Let me also say that I probably agree with you on one level. If I adopted a secular, atheistic world view, I would agree there seems to be no rational argument against same sex marriage. Though in my mind, following that logic through I think there should be nothing wrong with other forms of marriage either (eg. polygamy). If it's an arrangement that consenting adults enter into (whether they be male, female, or multiple or whatever) then it should be legal.
However as I alluded to on Facebook I do take serious concern that those who disagree with you are homophobes. I think that is simply an oversimplification. I have worked with two homosexual men in the past. We got along well, I love and respected them as people and think no less of them for their choices, even though I disagree with them. But as a Christian I disagree with people's choices all the time. I know people who've being greedy, who've lied, who've had sex before marriage. Heck I've even done some of those things. I don't hate myself, I don't hate those people. The world is full of people (including every single Christian who has ever lived and who will ever live) who make wrong choices according to the Christian world-view. But the Christian world-view is one that in a large part is built around dealing with all the wrong/bad/evil choices people have made. As Christians we should be like God, who though he disagrees with many of our choices, choses to loves us and help us make new choices.

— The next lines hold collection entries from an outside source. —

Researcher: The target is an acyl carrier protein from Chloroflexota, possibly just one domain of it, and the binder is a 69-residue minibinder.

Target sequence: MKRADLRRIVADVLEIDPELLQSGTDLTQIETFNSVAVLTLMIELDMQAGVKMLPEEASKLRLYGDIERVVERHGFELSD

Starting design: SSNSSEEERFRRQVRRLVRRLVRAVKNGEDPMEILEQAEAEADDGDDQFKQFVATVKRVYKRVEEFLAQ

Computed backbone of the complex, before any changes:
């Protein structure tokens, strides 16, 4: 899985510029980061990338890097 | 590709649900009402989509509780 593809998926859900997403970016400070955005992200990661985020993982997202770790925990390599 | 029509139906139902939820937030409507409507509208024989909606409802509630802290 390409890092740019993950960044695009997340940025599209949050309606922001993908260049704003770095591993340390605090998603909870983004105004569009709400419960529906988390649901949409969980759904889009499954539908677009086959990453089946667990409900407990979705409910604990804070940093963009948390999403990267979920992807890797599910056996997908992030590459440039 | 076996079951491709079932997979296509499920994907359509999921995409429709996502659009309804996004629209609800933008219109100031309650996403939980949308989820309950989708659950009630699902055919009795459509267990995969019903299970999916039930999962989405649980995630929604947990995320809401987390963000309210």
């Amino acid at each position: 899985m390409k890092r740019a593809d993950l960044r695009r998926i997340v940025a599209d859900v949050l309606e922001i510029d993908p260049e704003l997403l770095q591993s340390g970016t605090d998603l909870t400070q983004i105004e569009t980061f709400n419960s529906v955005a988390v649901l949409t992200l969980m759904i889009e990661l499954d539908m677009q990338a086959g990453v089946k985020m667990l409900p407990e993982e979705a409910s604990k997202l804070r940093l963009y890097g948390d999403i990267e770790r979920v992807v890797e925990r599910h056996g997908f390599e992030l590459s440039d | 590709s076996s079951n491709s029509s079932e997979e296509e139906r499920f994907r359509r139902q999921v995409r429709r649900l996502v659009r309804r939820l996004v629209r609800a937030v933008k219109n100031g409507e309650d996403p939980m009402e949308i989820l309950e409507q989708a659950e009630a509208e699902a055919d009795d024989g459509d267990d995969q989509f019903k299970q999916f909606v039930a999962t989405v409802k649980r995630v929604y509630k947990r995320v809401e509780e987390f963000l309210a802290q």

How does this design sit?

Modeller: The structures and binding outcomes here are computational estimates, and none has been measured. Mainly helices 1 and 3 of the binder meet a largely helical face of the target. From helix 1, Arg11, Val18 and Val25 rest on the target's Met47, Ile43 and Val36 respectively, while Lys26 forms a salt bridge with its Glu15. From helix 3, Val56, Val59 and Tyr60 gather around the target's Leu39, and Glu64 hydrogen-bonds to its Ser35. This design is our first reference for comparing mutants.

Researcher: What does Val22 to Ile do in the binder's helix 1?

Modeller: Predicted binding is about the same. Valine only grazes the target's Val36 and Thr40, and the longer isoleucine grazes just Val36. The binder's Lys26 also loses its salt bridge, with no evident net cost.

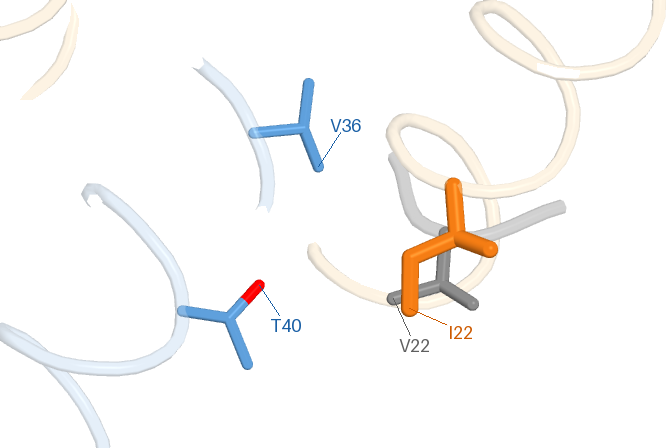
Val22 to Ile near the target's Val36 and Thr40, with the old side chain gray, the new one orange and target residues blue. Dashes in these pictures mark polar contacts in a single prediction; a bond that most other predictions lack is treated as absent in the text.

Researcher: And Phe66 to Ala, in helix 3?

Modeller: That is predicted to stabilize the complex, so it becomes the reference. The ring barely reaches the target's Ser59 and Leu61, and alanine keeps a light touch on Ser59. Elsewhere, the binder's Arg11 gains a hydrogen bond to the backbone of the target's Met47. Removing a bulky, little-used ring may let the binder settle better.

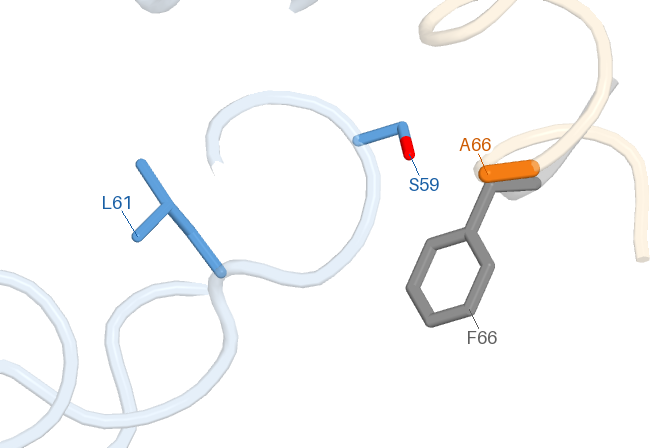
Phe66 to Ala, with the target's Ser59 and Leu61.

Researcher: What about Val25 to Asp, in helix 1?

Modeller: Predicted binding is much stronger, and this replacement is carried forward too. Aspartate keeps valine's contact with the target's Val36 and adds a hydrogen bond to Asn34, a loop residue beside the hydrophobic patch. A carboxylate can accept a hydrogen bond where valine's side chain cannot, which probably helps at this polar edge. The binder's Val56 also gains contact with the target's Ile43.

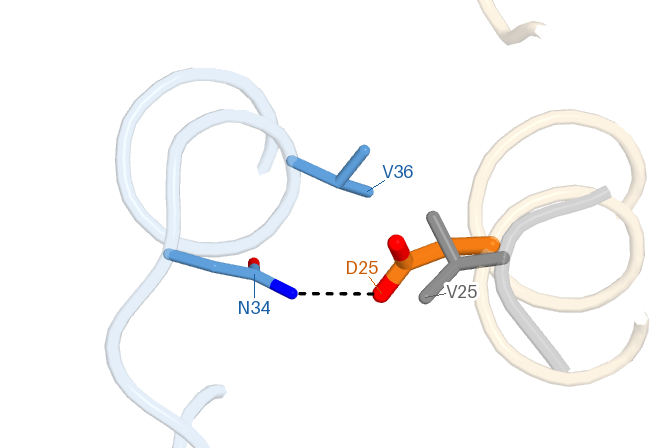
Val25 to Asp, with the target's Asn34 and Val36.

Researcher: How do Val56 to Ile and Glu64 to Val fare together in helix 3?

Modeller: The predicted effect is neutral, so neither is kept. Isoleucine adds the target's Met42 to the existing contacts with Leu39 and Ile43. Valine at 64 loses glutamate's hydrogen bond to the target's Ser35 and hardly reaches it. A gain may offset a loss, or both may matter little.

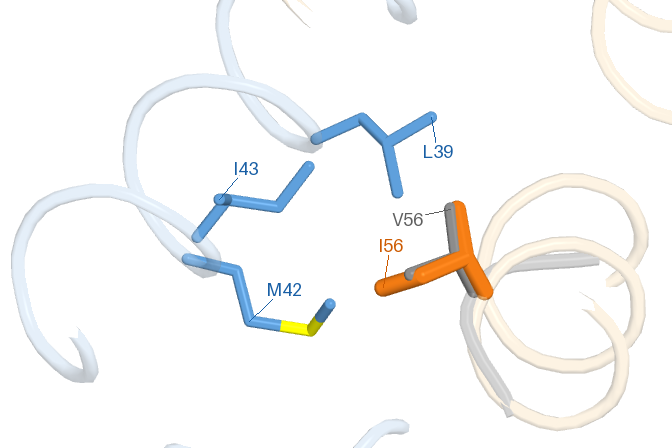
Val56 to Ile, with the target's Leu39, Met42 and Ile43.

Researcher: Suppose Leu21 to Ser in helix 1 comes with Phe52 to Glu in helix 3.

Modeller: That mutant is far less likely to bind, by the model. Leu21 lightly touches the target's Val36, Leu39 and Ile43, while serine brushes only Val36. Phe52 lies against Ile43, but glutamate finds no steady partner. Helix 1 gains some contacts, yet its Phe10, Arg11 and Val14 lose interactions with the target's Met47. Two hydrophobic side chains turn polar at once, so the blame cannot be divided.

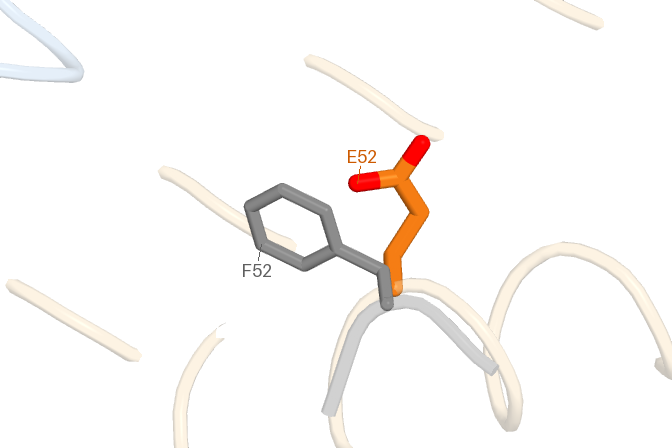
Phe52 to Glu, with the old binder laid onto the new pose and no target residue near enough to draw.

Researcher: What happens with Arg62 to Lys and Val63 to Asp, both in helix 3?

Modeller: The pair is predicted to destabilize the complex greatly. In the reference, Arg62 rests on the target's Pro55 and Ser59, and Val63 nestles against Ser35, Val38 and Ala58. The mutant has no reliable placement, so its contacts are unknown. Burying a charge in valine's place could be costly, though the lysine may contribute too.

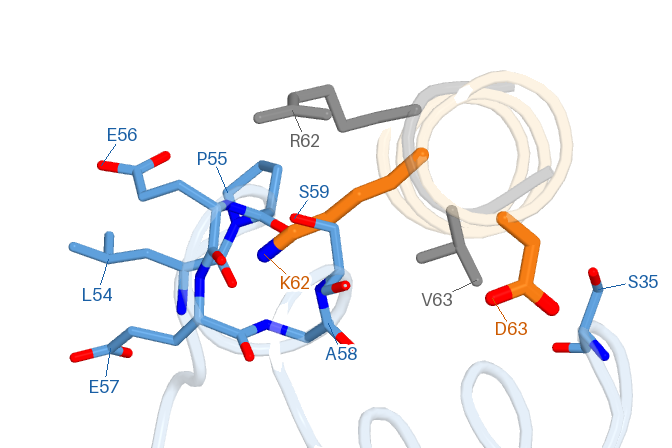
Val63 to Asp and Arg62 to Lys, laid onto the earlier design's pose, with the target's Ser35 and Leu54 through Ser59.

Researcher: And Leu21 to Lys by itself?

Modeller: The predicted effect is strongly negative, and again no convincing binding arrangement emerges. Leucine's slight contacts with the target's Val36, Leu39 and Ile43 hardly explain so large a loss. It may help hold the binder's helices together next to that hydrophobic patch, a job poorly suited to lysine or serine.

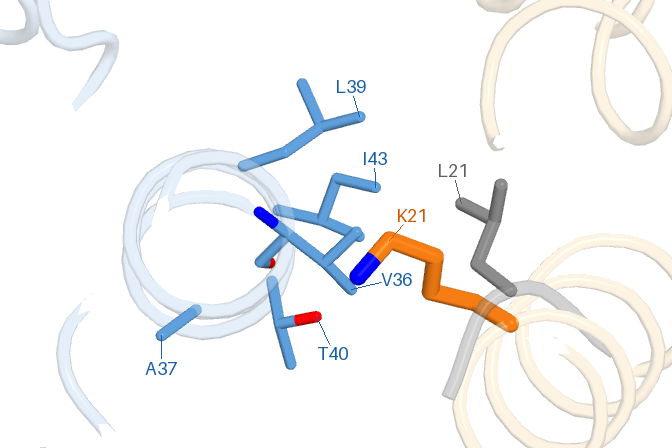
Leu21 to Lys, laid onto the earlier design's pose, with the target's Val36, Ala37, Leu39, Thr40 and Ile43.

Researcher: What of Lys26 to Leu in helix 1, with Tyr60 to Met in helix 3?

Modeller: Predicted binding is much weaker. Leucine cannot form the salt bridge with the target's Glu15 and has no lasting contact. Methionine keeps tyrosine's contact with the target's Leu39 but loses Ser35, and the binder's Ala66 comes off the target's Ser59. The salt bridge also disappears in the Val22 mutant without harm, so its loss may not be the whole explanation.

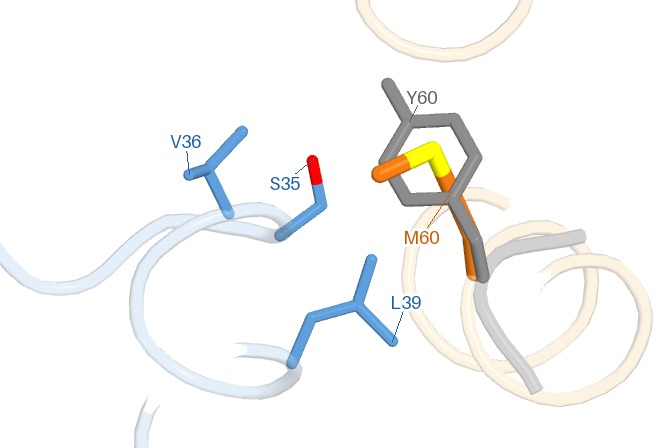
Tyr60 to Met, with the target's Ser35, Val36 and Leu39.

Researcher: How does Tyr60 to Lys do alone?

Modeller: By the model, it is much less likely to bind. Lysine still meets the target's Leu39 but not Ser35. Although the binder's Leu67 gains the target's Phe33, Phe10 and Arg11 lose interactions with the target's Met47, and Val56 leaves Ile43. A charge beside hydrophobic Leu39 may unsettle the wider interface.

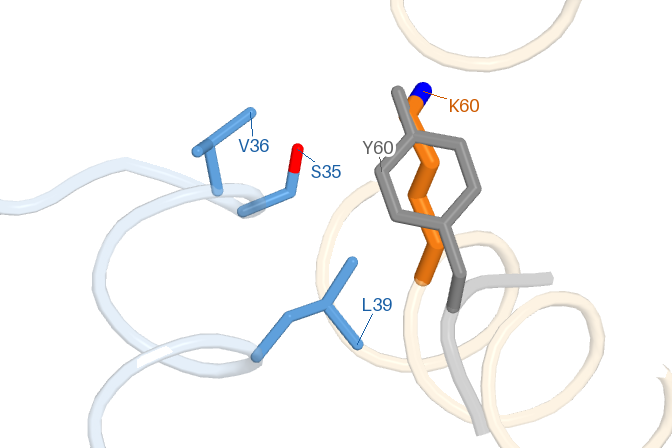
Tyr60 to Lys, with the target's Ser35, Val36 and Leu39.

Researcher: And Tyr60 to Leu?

So do I think homosexuality is wrong? Yes I do. But I also think that people are more than their sexuality. I also think that much of my own hetrosexuality is wrong and broken and in need of God's help in fixing. My worldview tells me that every single person regardless of race, colour, religion or sexuality is a beautiful person, made in the image of God. But my world view also tells me that every person is a broken person in need of the redemption of God. It is far more complex than hatred of homosexuals. Something which I would happily stand next to you and condem as would the God I believe in.
I look forward to continuing the discussion.